WHAT THE TASK ASKS — Take each line of the data that contains the string "hydrogen" and copy it.

Saved data entries
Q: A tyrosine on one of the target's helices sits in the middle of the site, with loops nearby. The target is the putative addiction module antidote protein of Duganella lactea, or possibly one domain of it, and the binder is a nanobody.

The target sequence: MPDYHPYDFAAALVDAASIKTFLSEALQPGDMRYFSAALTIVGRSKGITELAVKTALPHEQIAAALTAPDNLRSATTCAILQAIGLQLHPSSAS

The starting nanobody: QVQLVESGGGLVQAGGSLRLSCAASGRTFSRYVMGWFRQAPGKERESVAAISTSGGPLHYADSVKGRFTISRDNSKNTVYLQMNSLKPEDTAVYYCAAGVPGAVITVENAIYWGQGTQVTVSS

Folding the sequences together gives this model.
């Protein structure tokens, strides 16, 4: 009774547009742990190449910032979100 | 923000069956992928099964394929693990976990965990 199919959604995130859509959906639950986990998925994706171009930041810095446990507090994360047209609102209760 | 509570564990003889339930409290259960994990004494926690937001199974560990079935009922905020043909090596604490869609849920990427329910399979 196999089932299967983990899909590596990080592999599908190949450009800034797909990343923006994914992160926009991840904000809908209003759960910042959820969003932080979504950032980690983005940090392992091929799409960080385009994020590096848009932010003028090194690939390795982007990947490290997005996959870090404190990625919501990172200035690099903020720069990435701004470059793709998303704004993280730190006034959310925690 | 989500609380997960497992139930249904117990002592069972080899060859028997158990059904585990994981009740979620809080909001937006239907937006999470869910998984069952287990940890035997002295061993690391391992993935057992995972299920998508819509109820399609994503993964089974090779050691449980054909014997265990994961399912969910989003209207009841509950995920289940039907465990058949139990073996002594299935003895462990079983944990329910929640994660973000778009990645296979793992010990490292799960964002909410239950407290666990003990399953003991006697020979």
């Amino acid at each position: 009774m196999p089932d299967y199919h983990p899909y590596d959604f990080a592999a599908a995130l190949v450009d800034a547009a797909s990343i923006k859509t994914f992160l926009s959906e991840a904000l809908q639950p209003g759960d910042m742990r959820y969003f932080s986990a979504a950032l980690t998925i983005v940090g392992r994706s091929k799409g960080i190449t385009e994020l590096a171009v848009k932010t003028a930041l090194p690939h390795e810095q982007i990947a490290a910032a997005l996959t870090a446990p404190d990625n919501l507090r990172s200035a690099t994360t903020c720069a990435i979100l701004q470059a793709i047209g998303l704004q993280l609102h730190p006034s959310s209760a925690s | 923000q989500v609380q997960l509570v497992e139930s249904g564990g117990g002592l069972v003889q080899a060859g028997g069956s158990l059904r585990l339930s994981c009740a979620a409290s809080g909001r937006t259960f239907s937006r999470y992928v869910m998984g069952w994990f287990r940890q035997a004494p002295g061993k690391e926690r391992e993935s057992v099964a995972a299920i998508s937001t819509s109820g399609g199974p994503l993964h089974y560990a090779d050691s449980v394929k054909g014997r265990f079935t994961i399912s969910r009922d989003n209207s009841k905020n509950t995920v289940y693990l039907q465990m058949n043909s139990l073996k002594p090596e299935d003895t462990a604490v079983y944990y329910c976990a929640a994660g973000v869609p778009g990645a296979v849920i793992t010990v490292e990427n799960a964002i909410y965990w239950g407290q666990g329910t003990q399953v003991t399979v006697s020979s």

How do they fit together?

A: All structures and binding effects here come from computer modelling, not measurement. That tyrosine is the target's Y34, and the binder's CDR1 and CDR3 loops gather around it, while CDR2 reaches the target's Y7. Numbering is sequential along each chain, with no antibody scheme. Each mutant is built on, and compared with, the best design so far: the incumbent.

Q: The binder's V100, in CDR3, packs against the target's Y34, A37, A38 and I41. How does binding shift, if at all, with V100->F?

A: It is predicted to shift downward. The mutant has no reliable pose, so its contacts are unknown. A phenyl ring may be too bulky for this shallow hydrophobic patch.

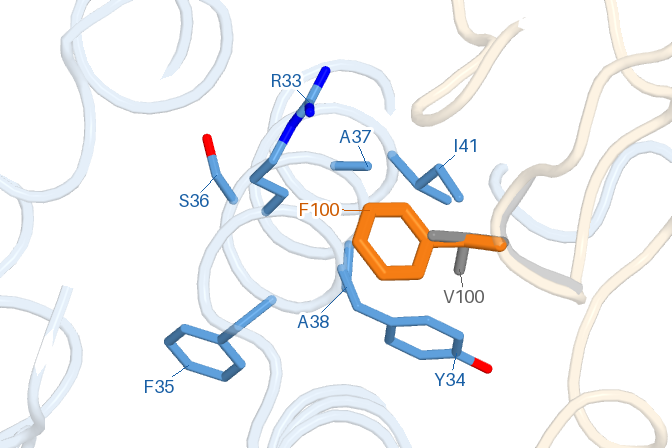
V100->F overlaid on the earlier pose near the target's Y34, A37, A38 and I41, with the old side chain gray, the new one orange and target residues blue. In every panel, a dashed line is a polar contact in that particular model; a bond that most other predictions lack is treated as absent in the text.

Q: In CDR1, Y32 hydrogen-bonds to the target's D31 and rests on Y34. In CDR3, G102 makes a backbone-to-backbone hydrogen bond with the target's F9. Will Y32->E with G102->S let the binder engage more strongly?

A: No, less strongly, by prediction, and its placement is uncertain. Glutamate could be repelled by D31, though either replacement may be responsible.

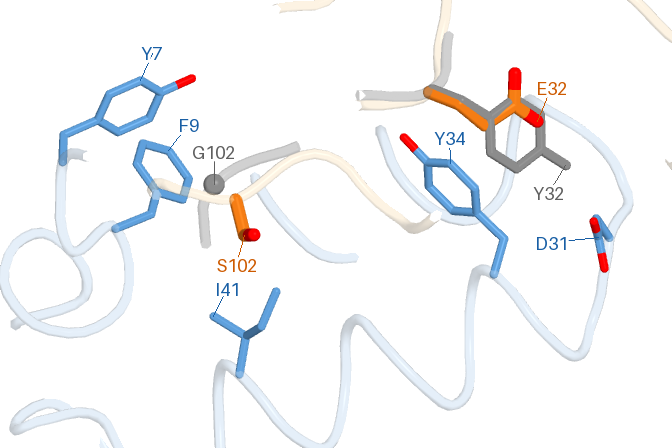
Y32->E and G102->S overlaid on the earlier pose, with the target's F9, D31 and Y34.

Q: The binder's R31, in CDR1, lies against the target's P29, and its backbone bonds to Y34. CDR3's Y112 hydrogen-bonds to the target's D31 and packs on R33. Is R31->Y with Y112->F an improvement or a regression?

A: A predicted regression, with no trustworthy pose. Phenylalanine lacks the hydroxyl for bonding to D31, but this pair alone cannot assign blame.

REPLY —
Q: In CDR1, Y32 hydrogen-bonds to the target's D31 and rests on Y34. In CDR3, G102 makes a backbone-to-backbone hydrogen bond with the target's F9. Will Y32->E with G102->S let the binder engage more strongly?
Q: The binder's R31, in CDR1, lies against the target's P29, and its backbone bonds to Y34. CDR3's Y112 hydrogen-bonds to the target's D31 and packs on R33. Is R31->Y with Y112->F an improvement or a regression?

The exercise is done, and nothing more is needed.